Améliorer le traitement des patients

Il s’agit d’une utilisation moins visible et moins connue: les hôpitaux commencent à utiliser des données de patients pour améliorer leur diagnostic et leur traitement, grâce par exemple à des montres connectées. «Cela se fait de façon très sécurisée, seuls les médecins y ont accès», précise Olivier Verscheure, qui cite l’exemple du suivi de patients diabétiques, dans le cadre duquel l’utilisation de capteurs permet de mesurer le rythme cardiaque, l’activité physique, etc., sans devoir interroger le patient et avec une plus grande précision. (M.F. et A. S.)


Commentaire. La vraie valeur des données

Elles représentent le «pétrole» du XXIe siècle, selon The Economist, ou le «sang» de la nouvelle économie, selon le patron du géant chinois de l’e-commerce Alibaba. Les données sont au cœur de toutes les convoitises.

Consciemment ou non, nous, consommateurs, en sommes les premiers producteurs, comme le montre notre expérience. Nous en fabriquons des masses considérables chaque jour, en utilisant toutes sortes d’objets connectés, à commencer par notre smartphone, véritable usine à informations. Et ces dernières sont enregistrées non seulement par les fabricants de téléphones, mais aussi par les opérateurs téléphoniques et par un nombre incalculable d’applications qui, souvent, tournent et enregistrent sans que nous les utilisions forcément.

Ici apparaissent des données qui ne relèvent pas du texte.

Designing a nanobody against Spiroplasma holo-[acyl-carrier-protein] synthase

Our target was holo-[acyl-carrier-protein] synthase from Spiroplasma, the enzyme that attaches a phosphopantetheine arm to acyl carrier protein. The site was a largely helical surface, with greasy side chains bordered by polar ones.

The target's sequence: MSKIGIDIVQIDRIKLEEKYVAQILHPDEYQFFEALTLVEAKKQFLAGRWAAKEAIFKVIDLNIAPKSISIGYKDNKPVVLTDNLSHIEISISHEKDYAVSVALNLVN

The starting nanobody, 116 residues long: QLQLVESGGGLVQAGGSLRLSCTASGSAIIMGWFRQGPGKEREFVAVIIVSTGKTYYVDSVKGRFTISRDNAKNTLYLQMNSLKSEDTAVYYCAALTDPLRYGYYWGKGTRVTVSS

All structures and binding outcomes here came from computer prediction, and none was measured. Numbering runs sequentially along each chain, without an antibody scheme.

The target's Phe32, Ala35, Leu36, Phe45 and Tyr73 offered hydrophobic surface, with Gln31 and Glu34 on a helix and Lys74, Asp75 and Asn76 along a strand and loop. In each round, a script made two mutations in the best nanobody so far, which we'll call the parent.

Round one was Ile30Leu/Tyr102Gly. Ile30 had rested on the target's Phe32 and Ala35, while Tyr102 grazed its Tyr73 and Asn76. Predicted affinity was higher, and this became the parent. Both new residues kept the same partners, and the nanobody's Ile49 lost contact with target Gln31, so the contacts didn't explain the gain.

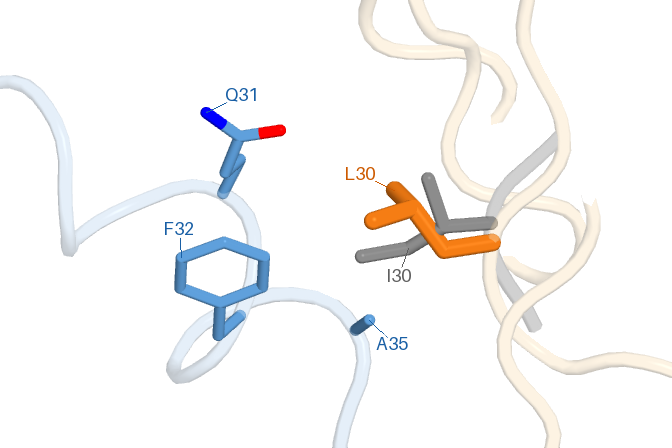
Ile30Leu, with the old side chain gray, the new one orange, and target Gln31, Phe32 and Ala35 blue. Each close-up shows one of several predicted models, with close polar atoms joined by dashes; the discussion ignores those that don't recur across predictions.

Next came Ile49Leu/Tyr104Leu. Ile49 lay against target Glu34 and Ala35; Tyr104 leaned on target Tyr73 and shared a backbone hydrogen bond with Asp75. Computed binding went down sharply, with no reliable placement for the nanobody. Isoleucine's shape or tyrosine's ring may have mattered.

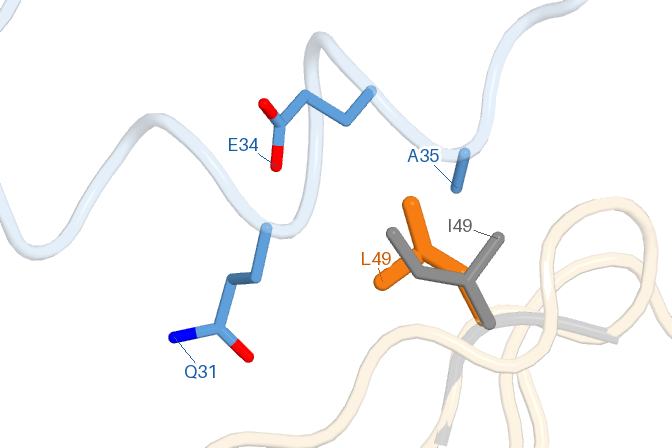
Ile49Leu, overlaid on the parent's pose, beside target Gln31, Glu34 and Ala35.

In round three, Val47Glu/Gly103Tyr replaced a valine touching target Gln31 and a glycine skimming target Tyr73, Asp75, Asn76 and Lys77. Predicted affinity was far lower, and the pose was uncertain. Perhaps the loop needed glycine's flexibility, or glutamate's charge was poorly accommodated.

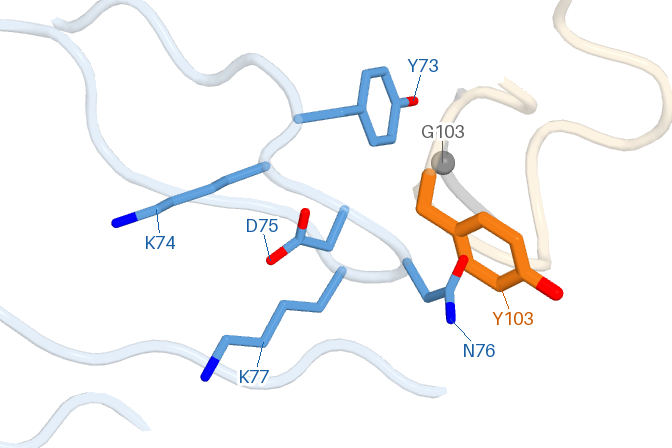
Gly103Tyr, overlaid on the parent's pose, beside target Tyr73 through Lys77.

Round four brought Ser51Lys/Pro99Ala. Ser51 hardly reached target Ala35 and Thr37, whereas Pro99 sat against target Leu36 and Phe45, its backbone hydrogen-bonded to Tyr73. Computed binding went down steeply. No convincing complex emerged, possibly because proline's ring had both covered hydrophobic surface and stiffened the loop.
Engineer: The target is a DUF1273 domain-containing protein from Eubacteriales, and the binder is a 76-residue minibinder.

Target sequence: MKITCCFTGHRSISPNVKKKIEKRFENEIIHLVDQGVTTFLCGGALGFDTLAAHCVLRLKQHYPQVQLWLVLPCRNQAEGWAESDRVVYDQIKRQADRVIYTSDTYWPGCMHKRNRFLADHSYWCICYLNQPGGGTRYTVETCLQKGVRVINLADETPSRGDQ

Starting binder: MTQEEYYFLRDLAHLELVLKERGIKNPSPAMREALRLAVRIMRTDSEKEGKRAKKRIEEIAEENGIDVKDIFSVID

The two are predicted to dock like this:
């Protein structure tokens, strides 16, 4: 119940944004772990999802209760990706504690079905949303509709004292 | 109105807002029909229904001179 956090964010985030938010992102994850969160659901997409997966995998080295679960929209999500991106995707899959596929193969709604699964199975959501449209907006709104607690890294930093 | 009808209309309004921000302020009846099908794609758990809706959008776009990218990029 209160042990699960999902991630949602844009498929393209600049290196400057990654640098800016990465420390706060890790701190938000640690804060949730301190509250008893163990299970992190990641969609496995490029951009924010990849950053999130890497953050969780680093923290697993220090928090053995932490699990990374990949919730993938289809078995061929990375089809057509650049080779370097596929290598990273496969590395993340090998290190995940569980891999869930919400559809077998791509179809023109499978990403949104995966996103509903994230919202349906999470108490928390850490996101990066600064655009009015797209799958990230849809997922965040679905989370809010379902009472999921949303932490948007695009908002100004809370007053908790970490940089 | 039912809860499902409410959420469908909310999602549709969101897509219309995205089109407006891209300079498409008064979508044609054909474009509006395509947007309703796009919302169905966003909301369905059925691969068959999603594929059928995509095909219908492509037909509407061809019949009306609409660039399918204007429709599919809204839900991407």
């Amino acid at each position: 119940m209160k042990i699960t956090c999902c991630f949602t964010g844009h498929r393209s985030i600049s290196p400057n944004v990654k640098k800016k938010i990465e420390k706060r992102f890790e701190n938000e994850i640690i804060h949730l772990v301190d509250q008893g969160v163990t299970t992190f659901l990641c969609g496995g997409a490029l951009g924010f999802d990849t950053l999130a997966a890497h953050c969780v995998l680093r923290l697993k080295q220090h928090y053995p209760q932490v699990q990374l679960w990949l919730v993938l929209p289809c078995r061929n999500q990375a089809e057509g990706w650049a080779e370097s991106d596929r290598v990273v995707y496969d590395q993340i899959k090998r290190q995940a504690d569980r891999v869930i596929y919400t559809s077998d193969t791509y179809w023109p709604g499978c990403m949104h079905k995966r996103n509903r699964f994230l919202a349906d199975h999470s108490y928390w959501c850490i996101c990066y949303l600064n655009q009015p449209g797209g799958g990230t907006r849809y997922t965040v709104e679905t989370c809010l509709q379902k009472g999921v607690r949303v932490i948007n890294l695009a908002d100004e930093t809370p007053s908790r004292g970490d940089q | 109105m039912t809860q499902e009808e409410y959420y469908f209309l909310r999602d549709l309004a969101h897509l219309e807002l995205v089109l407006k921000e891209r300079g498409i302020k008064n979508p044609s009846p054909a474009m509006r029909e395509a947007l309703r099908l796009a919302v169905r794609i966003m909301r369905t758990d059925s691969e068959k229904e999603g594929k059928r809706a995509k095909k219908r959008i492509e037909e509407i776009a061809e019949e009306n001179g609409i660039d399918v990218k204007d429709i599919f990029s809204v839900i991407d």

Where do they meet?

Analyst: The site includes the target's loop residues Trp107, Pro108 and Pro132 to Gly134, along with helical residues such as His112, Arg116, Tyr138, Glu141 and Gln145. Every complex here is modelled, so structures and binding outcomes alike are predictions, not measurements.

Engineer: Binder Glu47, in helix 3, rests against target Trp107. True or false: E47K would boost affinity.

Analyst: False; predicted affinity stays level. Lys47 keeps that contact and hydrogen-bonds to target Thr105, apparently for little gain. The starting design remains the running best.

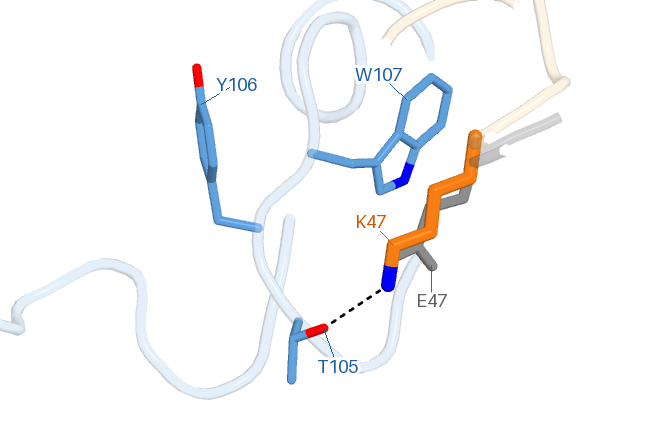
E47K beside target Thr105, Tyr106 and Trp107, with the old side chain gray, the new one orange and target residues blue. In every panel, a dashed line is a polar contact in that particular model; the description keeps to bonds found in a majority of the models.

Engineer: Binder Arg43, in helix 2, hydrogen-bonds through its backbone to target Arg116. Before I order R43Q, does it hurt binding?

La plupart du temps, nous cédons ces données sans trop y penser, en échange de services très efficaces, parfois gratuits, mais équivalant rarement à la valeur de ce que nous fournissons. L’idée ici n’est pourtant pas de le déplorer. Le Big Data amène aussi avec lui des progrès non négligeables dans des domaines extrêmement variés. L’idée est plutôt d’avoir conscience des informations que nous fournissons, qui permettent à des machines de mieux nous connaître et d’anticiper nos besoins. Cela pose évidemment une quantité de questions. La première étant: pourquoi brader toutes ces données, alors que leur importance ira croissant ces prochaines années? (M. F.)